Tesla has since substituted the striking workers with new workers, for which there is no precedent since the 1930s.

"The company has done it [found replacement staff] publicly and systematically," states German Bender, a researcher at a research institute, a policy organization financed by Scandinavian labor organizations.

"It is not against the law, which is important to recognize. However it violates all established norms. But the company shows no concern about norms.

"They want to become convention challengers. Thus when anyone tells them, listen, you are violating a norm, they see that as a compliment."

The company's local division refused attempts for interview via correspondence mentioning "record deliveries".

In fact, the company has granted just a single press discussion in the two years since the strike began.

In March 2024, the Swedish subsidiary's "country lead", Jens Stark, informed a business paper that it suited the company better not to have a union contract, and instead "to collaborate directly with employees and provide them optimal conditions".

The executive denied that the choice to avoid a collective agreement was one made at Tesla headquarters overseas. "Our division possesses authorization to make independent such decisions," he stated.

IF Metall is not completely alone in its fight. The strike has been supported from several of other unions.

Port workers in nearby Denmark, Nordic countries and neighboring states, decline to handle Teslas; waste is not collected from Tesla's Swedish facilities; while newly built charging stations are not being connected to power networks across the nation.

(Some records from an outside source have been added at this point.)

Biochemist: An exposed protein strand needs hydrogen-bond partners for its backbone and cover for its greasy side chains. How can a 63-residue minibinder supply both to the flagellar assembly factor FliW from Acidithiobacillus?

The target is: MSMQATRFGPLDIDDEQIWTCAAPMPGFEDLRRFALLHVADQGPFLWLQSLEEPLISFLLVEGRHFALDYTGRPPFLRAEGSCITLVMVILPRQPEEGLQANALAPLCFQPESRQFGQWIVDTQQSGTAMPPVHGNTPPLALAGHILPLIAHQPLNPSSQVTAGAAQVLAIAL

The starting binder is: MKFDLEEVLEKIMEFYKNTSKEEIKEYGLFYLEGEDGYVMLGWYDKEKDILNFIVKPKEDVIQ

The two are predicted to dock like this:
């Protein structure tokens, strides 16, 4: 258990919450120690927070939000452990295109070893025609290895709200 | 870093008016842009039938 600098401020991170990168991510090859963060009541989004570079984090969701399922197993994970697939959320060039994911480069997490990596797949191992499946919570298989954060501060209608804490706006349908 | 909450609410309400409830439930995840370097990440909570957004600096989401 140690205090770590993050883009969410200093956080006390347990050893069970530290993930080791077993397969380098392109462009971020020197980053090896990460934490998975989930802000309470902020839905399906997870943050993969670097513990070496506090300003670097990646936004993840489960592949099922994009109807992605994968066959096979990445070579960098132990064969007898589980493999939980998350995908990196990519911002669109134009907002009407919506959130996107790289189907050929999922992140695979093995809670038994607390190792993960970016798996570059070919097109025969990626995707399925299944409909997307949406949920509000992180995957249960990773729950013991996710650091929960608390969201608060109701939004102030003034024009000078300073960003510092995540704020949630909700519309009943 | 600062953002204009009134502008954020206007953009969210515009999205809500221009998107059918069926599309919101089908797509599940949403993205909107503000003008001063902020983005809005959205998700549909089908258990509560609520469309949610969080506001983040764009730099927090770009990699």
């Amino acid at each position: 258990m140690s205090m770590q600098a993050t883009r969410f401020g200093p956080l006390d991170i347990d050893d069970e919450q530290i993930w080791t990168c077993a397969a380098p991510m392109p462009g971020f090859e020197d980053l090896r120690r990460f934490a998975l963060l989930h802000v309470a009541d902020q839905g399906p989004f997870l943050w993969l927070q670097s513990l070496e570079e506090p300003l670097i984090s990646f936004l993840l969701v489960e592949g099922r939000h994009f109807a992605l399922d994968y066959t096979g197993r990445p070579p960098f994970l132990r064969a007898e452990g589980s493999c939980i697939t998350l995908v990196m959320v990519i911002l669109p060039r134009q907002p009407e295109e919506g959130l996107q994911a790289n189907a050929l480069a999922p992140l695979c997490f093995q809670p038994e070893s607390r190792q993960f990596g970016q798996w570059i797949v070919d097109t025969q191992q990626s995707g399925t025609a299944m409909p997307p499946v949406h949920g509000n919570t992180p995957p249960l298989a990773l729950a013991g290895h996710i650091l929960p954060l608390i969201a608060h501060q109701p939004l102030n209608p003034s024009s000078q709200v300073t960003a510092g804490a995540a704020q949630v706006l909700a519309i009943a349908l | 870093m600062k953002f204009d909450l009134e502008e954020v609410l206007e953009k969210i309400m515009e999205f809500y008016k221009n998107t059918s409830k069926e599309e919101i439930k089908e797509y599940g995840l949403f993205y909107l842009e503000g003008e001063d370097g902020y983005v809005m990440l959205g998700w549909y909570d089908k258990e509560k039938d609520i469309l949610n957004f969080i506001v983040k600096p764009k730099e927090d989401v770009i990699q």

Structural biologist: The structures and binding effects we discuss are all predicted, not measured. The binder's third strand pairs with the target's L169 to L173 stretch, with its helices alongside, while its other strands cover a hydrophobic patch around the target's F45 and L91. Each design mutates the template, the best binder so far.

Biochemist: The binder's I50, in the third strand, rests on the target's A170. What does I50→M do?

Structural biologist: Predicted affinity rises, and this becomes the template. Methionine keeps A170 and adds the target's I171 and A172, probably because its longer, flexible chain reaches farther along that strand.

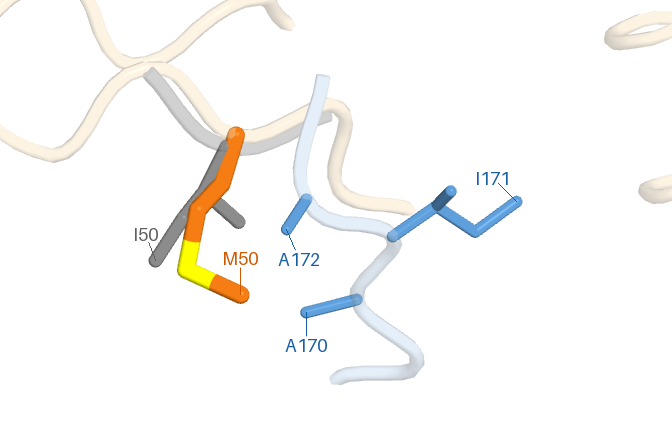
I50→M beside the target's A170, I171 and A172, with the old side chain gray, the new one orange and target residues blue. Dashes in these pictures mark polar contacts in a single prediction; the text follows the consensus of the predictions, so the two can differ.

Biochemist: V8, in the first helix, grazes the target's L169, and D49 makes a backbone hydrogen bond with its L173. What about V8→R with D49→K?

Exists one such facility near the capital's airport, at which twenty charging units remain unused. But Tibor Blomhäll, the president of an owner's club Tesla Club Sweden, says vehicle owners are unaffected by the labor dispute.

"There's another charging station six miles from here," he says. "And we can continue to buy our cars, we can maintain our cars, we can charge our cars."

Tesla vehicles in Sweden
Despite the strike Tesla's cars continue to be popular across Scandinavia

With consequences significant on both sides, it is difficult to envision a resolution to the deadlock. IF Metall risks setting a precedent should it surrender the principle of negotiated labor contracts.

"The concern is that that would spread," states the researcher, "and ultimately {erode

Sally Frederick
Sally Frederick

A seasoned journalist with over a decade of experience in international reporting, specializing in European and Middle Eastern affairs.